#### [Brief]
Filter the entries and keep only the lines where the string "MPSPVGVLYAAAVVVAFCHISDGSISRVAVPVKNGKCAYDGHLLSHNYALDRQSPCEKVICDTKQRVVYIGLCSPVANPENCEIRTREERYPYCCPQPYCGKP" appears.

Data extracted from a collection
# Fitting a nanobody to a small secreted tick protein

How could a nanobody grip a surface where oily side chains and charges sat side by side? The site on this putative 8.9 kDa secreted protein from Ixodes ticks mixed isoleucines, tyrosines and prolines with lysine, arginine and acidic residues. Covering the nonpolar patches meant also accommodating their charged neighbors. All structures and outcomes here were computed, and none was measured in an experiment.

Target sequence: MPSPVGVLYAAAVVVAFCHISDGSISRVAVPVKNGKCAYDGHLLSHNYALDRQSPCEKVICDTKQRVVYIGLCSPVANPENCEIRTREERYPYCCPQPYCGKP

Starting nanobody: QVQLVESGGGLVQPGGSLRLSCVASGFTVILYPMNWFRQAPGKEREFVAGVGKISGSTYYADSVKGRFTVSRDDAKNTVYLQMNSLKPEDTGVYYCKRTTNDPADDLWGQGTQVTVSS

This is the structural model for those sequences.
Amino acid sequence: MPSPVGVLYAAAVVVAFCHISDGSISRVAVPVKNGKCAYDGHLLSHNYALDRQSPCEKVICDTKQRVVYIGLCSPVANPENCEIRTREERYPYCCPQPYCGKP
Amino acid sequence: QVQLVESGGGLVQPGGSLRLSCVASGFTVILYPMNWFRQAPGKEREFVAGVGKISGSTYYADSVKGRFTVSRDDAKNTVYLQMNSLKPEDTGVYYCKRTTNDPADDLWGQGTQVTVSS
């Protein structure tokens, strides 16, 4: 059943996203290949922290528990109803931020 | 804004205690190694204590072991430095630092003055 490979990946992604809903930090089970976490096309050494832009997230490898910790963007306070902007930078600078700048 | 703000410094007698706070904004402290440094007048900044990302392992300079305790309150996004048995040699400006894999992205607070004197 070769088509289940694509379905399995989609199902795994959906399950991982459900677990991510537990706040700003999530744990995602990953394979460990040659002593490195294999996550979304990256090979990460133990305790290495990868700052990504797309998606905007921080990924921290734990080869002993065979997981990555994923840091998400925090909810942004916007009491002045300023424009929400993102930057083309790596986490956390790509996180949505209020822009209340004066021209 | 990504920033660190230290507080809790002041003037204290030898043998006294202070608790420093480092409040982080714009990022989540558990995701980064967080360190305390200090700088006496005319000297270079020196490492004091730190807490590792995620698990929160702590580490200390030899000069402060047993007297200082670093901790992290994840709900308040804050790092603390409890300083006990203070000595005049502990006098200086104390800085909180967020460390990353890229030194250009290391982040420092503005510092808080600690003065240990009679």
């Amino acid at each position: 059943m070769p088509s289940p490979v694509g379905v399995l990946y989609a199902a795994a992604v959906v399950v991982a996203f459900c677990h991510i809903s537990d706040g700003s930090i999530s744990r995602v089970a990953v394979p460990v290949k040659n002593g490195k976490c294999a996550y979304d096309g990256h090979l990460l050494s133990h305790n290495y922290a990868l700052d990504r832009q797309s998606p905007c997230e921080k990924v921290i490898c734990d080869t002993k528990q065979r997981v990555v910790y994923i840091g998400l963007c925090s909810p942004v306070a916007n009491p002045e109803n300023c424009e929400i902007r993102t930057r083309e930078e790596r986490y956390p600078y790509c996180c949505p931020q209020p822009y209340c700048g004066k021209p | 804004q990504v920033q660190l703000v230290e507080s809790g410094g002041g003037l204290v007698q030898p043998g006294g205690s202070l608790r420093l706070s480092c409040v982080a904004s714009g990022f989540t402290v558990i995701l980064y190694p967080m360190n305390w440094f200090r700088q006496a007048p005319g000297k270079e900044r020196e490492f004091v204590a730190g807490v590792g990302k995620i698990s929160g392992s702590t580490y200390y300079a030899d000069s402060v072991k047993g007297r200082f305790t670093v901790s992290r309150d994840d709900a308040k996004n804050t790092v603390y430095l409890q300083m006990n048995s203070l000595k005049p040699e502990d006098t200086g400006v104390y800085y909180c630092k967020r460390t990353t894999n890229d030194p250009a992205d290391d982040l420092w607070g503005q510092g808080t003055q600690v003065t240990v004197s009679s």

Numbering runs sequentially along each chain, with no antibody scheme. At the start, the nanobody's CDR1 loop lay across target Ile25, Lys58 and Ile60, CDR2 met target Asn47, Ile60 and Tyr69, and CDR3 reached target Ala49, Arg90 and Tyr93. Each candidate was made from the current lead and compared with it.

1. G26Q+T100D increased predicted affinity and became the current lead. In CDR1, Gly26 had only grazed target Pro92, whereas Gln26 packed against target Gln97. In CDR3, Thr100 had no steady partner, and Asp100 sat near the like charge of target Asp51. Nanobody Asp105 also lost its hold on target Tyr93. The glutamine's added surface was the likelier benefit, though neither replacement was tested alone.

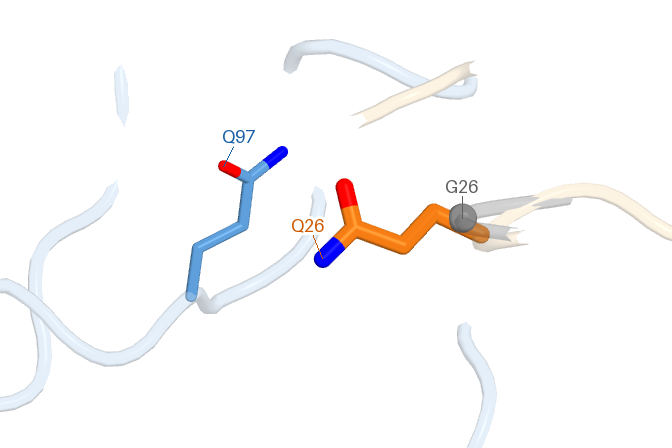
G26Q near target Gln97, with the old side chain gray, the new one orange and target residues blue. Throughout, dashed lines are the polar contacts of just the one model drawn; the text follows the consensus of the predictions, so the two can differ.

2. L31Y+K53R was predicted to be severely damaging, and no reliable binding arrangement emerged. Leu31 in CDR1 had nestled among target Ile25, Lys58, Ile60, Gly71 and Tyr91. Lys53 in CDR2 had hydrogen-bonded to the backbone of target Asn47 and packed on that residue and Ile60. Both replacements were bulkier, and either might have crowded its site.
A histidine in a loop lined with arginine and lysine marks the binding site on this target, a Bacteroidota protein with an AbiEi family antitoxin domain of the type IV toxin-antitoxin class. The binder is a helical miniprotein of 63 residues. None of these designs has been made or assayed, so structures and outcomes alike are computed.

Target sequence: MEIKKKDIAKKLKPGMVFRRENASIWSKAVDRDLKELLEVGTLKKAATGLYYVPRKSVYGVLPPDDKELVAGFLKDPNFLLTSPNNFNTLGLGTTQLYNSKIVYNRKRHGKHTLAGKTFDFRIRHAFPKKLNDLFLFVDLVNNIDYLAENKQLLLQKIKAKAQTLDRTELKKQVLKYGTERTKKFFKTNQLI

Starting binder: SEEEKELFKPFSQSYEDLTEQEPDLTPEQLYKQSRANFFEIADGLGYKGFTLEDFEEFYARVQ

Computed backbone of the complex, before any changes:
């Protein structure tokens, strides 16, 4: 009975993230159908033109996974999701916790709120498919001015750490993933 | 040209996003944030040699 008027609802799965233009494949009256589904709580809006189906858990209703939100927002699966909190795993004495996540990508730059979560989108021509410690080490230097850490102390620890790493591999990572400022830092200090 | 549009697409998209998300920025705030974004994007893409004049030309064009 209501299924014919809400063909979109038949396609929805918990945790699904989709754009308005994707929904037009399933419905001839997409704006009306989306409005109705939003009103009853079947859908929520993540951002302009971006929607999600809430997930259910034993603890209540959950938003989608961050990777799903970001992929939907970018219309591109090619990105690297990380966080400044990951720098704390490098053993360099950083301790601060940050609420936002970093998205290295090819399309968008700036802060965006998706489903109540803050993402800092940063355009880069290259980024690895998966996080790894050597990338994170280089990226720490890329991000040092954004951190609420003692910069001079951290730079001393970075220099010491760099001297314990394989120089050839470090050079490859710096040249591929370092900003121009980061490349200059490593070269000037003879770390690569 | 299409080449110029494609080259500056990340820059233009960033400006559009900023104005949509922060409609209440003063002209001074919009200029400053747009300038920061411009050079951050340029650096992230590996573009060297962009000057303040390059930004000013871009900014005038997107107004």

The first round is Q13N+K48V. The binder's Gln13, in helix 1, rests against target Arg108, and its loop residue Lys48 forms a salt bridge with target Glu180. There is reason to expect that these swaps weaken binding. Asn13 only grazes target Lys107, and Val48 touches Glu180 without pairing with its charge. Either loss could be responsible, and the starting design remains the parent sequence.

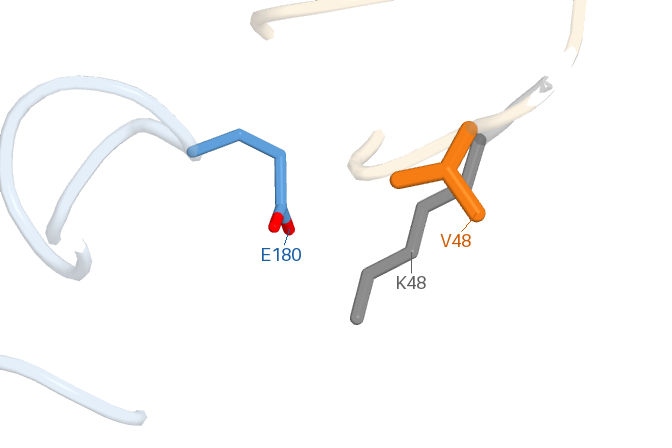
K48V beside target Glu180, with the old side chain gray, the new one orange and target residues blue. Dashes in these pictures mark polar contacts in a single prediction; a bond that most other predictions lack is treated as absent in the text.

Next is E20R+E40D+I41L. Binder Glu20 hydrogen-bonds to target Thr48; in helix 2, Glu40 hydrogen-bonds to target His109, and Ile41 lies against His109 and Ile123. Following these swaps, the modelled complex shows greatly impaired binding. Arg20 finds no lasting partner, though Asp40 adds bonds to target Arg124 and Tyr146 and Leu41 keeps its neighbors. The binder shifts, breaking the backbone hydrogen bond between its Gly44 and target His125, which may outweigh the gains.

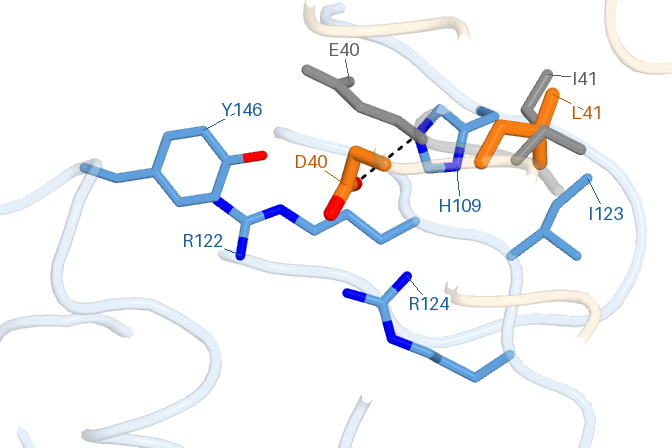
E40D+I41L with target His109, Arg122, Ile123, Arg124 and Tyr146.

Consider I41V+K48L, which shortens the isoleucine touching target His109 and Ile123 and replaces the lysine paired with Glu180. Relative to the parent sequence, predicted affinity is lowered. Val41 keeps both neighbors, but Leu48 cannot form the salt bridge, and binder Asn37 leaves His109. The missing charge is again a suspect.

#### [Solution for this exercise]
Target sequence: MPSPVGVLYAAAVVVAFCHISDGSISRVAVPVKNGKCAYDGHLLSHNYALDRQSPCEKVICDTKQRVVYIGLCSPVANPENCEIRTREERYPYCCPQPYCGKP
Amino acid sequence: MPSPVGVLYAAAVVVAFCHISDGSISRVAVPVKNGKCAYDGHLLSHNYALDRQSPCEKVICDTKQRVVYIGLCSPVANPENCEIRTREERYPYCCPQPYCGKP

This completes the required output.